Weil dabei auch die unterseitige, wertvolle Decke des Kirchenschiffes betroffen sein wird, die aus denkmalschützerischer Sicht im Original erhalten bleiben soll, wird mit größter Sorgfalt vorgegangen, damit im Anschluss so wenig Restaurierungsarbeiten wie möglich folgen müssen. Daher ist das kirchliche Leben während dieser Zeit etwas eingeschränkt. Die Emporenbänke und das Kruzifix sind entfernt und alles staubdicht „abgehängt“. „Die Orgel bleibt bespielbar und die Gottesdienste finden weiterhin statt“, versichert Küster Ulrich Sittner, Baubeauftragter des Kirchenkreises.
Ende Oktober, Anfang November soll die Nordseite des Langhausdaches fertig sein. Äußerliches Zeichen wird dann die schwarze, altdeutsche Schieferdeckung der Dachhälfte sein. Investiert werden für diesen Abschnitt insgesamt 165 500 Euro. Gefördert im Rahmen der Land-Bund Städtebauförderung in Höhe von 66 200 Euro und der Denkmalpflege, die 25 000 Euro zuschießt. Die Stadt Eisenberg unterstützt das Projekt mit 33 100 Euro, den „Rest“ steuern Kirchgemeinde und Landeskirche bei. Das gesamte Sanierungskonzept für St.
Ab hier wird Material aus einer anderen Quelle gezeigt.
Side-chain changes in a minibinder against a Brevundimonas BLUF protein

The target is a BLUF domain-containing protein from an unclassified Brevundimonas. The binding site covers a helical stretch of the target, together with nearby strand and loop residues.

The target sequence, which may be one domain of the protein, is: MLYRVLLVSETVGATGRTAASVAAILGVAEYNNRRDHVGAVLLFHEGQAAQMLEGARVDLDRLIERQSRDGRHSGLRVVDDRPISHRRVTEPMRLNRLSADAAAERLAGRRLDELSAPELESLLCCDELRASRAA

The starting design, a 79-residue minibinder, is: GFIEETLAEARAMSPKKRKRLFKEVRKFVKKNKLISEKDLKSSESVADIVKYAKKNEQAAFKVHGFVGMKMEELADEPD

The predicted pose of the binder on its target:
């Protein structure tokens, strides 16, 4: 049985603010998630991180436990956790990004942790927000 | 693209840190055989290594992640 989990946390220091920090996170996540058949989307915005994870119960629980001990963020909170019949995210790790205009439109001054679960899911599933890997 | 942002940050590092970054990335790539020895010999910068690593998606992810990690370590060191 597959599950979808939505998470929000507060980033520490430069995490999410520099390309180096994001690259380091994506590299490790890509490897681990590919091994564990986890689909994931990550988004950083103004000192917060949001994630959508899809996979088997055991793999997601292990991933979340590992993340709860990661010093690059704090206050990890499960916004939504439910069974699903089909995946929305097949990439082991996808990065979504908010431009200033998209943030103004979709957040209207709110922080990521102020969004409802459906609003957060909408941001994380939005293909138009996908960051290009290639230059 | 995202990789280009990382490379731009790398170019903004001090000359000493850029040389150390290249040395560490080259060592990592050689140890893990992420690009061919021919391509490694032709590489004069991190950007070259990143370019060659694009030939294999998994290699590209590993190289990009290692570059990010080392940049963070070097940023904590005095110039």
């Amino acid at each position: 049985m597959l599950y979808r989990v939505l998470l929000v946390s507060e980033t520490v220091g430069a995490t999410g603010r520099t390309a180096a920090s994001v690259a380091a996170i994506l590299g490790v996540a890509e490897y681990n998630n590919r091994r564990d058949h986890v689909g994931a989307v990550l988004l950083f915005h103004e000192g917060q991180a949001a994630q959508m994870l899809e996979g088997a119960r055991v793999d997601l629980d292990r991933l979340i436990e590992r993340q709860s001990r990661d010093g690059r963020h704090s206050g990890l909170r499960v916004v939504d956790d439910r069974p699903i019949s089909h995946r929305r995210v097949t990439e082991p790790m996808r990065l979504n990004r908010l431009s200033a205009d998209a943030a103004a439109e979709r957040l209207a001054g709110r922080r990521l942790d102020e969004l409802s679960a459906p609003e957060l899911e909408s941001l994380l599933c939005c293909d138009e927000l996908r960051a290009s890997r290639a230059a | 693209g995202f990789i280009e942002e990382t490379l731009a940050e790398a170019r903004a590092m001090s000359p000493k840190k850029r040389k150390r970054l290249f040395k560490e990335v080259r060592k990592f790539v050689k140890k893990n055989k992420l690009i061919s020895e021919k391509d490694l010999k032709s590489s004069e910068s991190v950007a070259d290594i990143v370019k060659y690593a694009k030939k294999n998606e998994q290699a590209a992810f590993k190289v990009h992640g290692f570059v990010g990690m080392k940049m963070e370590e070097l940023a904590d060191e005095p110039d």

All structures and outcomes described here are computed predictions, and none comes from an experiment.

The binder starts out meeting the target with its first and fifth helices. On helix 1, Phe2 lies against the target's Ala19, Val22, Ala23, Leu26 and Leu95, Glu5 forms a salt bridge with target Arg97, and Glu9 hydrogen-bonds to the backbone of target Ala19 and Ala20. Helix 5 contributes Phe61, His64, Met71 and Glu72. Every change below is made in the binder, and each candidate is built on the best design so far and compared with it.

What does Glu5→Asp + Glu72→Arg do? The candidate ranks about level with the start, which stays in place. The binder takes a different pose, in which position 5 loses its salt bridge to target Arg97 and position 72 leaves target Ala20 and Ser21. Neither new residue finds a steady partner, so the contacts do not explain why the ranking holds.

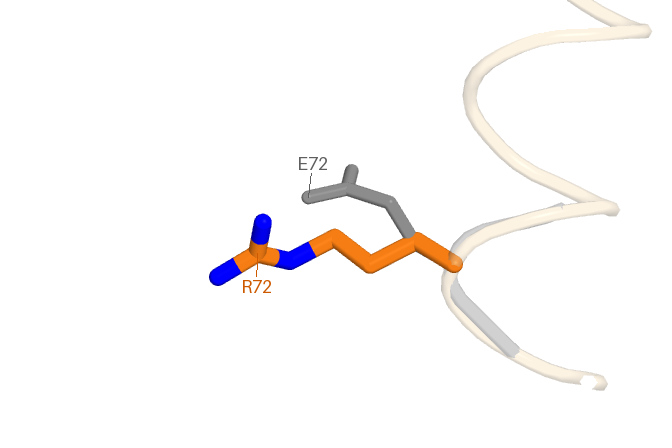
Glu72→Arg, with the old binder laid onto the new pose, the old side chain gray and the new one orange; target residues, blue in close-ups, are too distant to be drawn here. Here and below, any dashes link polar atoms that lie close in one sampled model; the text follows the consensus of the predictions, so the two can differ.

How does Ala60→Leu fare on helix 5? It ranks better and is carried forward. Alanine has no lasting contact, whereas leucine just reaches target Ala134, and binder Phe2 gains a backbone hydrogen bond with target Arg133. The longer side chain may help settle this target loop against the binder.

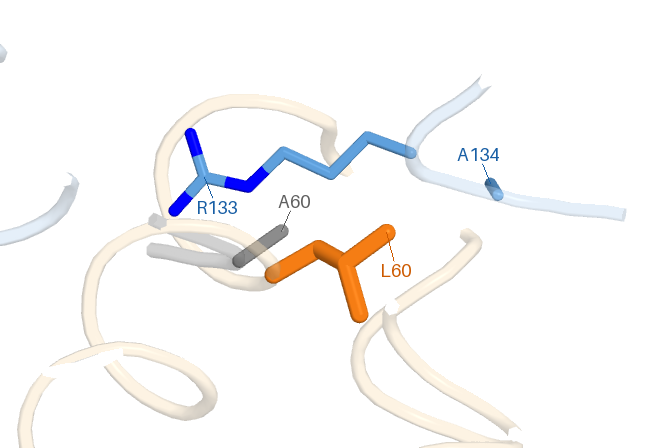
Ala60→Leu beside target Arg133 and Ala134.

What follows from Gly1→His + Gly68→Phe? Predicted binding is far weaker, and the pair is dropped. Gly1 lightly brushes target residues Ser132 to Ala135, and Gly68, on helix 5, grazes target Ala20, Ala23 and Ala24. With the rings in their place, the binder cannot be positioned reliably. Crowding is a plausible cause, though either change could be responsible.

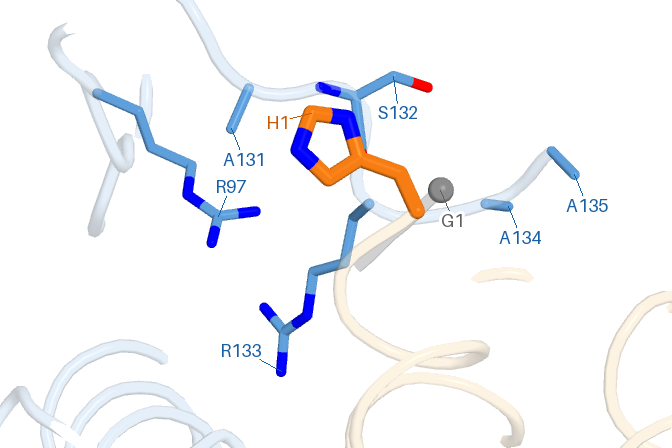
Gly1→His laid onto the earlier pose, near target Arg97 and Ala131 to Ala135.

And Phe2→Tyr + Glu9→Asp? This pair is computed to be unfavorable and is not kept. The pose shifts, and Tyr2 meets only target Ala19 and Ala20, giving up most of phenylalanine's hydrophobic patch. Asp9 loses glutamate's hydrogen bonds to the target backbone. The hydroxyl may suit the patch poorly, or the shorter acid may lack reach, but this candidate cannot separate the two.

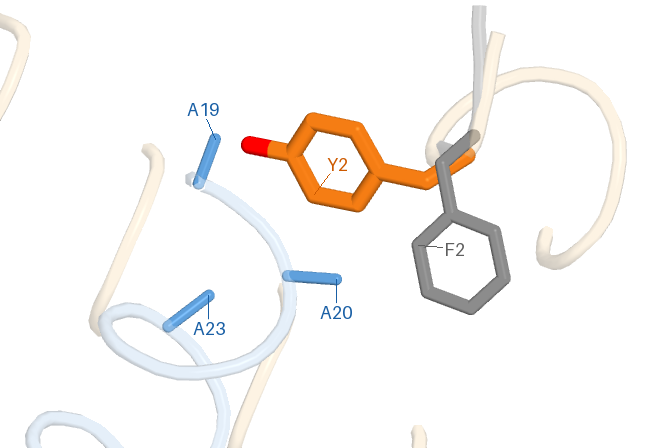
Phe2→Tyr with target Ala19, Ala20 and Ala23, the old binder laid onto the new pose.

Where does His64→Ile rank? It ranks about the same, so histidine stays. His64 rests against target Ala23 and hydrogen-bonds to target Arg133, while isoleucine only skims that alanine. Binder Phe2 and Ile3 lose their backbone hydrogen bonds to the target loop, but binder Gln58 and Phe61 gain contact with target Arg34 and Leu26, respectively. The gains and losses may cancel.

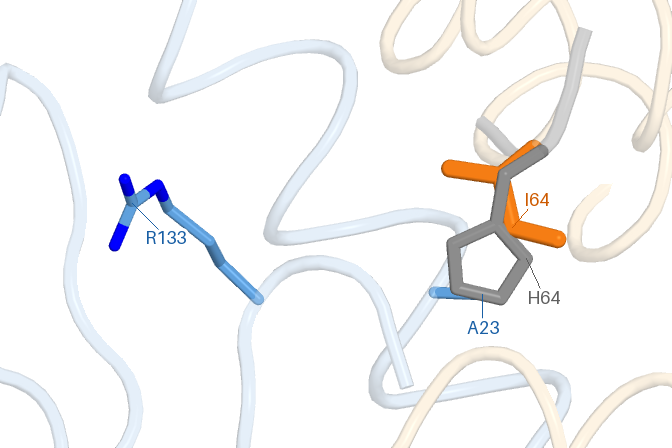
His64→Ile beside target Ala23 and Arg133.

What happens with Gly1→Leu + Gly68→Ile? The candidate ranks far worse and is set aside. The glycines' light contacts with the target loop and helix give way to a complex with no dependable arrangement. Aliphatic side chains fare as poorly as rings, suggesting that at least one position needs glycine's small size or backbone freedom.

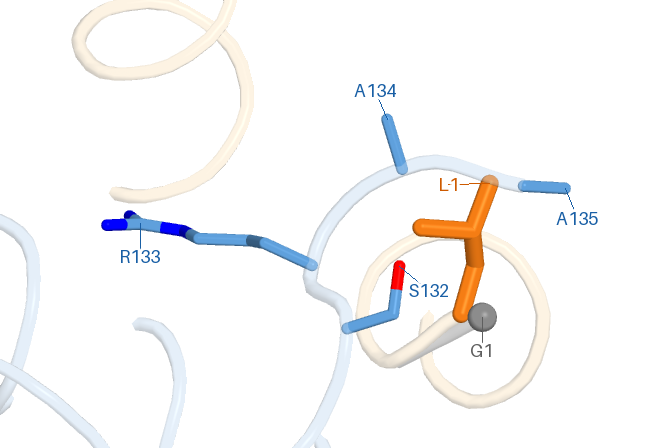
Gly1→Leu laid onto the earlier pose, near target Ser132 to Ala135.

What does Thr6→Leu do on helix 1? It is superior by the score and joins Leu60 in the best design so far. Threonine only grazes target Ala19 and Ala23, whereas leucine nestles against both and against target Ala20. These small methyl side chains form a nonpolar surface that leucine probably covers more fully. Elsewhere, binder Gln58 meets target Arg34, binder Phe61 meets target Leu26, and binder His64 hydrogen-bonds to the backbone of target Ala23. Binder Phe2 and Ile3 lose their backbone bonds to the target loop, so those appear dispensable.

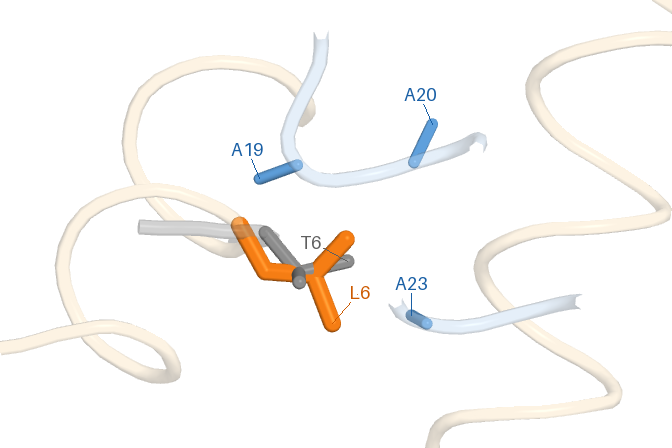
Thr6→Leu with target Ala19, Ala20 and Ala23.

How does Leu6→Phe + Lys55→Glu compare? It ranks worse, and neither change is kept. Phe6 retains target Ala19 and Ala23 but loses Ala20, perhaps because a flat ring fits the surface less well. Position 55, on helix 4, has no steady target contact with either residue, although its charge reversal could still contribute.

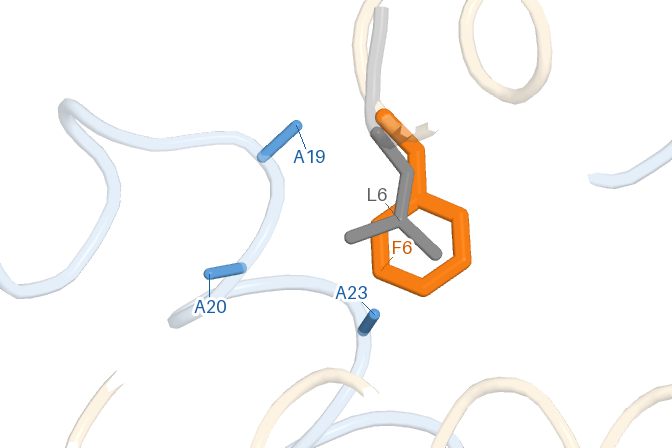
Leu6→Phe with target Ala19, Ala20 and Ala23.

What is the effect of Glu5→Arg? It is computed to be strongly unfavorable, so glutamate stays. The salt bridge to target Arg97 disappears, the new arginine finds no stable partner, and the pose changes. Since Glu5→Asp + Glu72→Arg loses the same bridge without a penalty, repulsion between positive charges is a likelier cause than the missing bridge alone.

Peter liegt in den bewährten Händen des Ingenieurbüros Harry Goglin, das die Sanierung von Anfang an begleitet und auch beim nächsten Bauabschnitt – der Südseite des Daches - .

Ulrich Sittner appelliert an Bund und Land, auch künftig die Förderprogramme wie u.a. die Thüringer Förderinitiative Kirchen im Rahmen der Städtebauförderung aufrecht zu erhalten. Denn ohne diese Zuschüsse könnten viele Kirchgemeinden – sowohl die größeren in den Städten als auch die kleinen auf dem Land - ihre Gotteshäuser nicht erhalten und verlören damit ihr vielleicht wertvollstes Kulturgut und den Dorfmittelpunkt.